Bizim demokrat zihniyet içinden tanımlayacağımız bir laikliğe ihtiyacımız var. Bu sadece, din-devlet işlerinin birbirinden ayrılması değil, aynı zamanda, devletin var olan tüm dinsel duyarlılıklara ve inançsızlıklara eşit uzaklıkta olmasını da zorunlu kılar.
LAİKLİĞİ DEMOKRATLAŞTIRMAK GEREKİYOR
Bu açıdan Türkiye’nin ihtiyacı Yusuf Tekin’in ifade ettiğini aşacak biçimde laikliği demokratlaştırmak, onu demokratlık üzerinden tanımlamaktır.
Demokrat zihniyetten gidersek bugün laiklik tanımı dörtlü bir işlev yüklenmek durumundadır;
1. Din, devlet işlerinin ayrılması,
2. Devletin var olan tüm dinsel duyarlılıklara eşit uzaklıkta olması,
3. Farklı dinsel duyarlılıkların kamusal alanda kendilerini ifade edebilmelerinin yasal güvencesini sağlamak ve
4. Devletin yükleneceği hakemlik müessesinin var olan eşitsizlikleri de göz önüne alarak güç ilişkileri karşısında zayıf olanı, güçlülere karşı koruyan bir işlevi yerine getirmelidir.

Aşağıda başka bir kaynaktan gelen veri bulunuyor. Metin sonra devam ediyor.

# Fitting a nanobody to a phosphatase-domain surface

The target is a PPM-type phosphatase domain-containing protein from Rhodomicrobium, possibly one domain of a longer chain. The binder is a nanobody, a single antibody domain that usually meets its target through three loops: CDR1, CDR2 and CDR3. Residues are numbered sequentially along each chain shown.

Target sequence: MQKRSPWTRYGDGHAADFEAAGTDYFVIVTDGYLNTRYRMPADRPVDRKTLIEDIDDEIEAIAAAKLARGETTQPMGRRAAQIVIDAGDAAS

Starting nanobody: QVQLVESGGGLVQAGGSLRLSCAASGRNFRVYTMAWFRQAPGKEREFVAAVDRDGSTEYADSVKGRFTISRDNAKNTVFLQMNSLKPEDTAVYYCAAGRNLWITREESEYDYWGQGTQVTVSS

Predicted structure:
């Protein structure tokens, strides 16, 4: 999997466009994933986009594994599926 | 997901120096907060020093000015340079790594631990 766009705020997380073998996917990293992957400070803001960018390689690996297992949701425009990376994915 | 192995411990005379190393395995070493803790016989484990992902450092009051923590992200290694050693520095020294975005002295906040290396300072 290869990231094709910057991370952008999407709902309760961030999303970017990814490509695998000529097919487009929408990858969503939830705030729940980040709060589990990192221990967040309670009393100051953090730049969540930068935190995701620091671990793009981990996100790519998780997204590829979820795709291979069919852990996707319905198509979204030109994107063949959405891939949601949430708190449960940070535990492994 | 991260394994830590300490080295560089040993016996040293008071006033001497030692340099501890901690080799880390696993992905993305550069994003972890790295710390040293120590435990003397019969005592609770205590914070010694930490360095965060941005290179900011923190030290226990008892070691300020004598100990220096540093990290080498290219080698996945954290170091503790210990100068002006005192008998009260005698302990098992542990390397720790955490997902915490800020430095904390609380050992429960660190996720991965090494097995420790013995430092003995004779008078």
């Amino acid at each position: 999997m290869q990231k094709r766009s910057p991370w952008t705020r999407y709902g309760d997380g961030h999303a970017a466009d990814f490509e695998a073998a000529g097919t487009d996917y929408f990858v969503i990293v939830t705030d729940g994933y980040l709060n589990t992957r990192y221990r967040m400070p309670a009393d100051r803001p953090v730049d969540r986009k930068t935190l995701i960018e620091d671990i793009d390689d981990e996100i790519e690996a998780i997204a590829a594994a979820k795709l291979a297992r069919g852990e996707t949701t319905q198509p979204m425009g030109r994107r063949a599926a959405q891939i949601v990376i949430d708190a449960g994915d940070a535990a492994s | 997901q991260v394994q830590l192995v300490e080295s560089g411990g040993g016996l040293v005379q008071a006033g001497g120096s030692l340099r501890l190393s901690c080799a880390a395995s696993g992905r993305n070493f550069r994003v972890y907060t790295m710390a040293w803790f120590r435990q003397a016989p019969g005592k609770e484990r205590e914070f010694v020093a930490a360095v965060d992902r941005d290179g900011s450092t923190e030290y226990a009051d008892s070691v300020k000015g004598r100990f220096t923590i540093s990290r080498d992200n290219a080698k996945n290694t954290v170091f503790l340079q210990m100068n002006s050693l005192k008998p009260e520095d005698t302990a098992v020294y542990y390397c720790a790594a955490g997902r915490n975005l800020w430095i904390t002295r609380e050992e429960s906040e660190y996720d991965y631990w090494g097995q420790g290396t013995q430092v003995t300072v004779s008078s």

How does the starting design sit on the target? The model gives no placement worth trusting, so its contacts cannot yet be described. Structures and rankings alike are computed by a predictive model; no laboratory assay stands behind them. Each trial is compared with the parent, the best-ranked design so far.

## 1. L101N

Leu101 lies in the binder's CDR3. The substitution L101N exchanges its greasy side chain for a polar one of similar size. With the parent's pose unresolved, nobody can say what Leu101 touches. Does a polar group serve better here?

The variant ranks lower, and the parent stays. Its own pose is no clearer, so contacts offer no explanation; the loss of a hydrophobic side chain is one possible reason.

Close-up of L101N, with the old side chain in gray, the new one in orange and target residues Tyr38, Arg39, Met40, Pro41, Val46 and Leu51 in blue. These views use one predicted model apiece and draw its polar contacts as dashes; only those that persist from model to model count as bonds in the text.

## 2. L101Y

Unutmayalım, laik devlete sadece din ve devlet işlerinin birbirinde ayrılması değil, toplumdaki tüm farklı inançların, inançsızlıkların kamusal alanda eşit biçimde bir arada bulunabilmesinin, toplumsal çoğulculuğun da garantörüdür.
Bununla birlikte devlet, farklı dinsel duyarlılıkların kamusal alanda kendilerini ifade edebilmelerinin yasal güvencesini sağlamak ve var olan eşitsizlikleri de göz önüne alarak güç ilişkileri karşısında zayıf olanı, güçlülere karşı koruyan bir işlevi yerine getirmelidir.
Bu açıdan laiklik, kamusal alanda çoğunluğun değil çoğulculuğun özgür ve eşit biçimde yaşayabilmesinin adıdır. Bu açıdan laiklik, Türkiye’nin farklılıklarıyla bir arada yaşayabilmesinin garantisidir.
Aksinin ne gibi sonuçlar doğuracağının son yıllardaki AKP iktidarının siyasal pratiklerinden görüyoruz. Siyasal pratikleri ile laikliği tasfiye eden siyasal İslamcı ideolojinin, ülkeyi zihinsel olarak bölmekten başka bir şey yapmıyor.
Kuruluşla tanımlanan “Laik/Türk” vatandaşın yerini şimdi “Sünni/Türk” vatandaş alıyor. Şimdinin makbul vatandaşı bu kimliğe sahip çıkanlar oluyor.
Son yıllarda kamusal alanda yaşadıklarımız bize evrensel ölçüde laikliğin ne kadar önemli olduğunu hatırlatmış olmalı. Siyasi iktidar kamusal alanda laikliği tasfiyesi toplumu sadece zihinsel olarak bölmekle kalmıyor çoğunluk tahakkümüne de mahkum etmektedir.
Yusuf Tekin’e eğer laikliğin gerçekten ne olduğunu anlatmak istiyorsak bunun yolu demokrat zihniyet içinde üretilebilecek olan bir laikliği sahiplenmekle mümkün. Bunun yolu da sadece bugüne değil geçmişteki kötü uygulamalara da mesafe almakla mümkün.
Özetle bizim demokrat zihniyet içinden tanımlayacağımız bir laikliğe ihtiyacımız var. Ve bu laiklik, sadece din-devlet işlerinin birbirinden ayrılması değil, aynı zamanda, devletin var olan tüm dinsel duyarlılıklara ve var olan inançsızlıklara da eşit uzaklıkta olmasını da zorunlu kılar.
Bunun için çabalamak zorundayız. Belki zor ama başka seçenek yok.
Son not olarak şunu paylaşayım. Herkes Tekin'den eğitim alanında yaşanan sorunları çözmesini talep ediyor. Oysa Yusuf Tekin'in bu kabinede olmasının ideolojik anlamı tam da bu tür tartışmaların öznesi ve taşıyıcısı olması.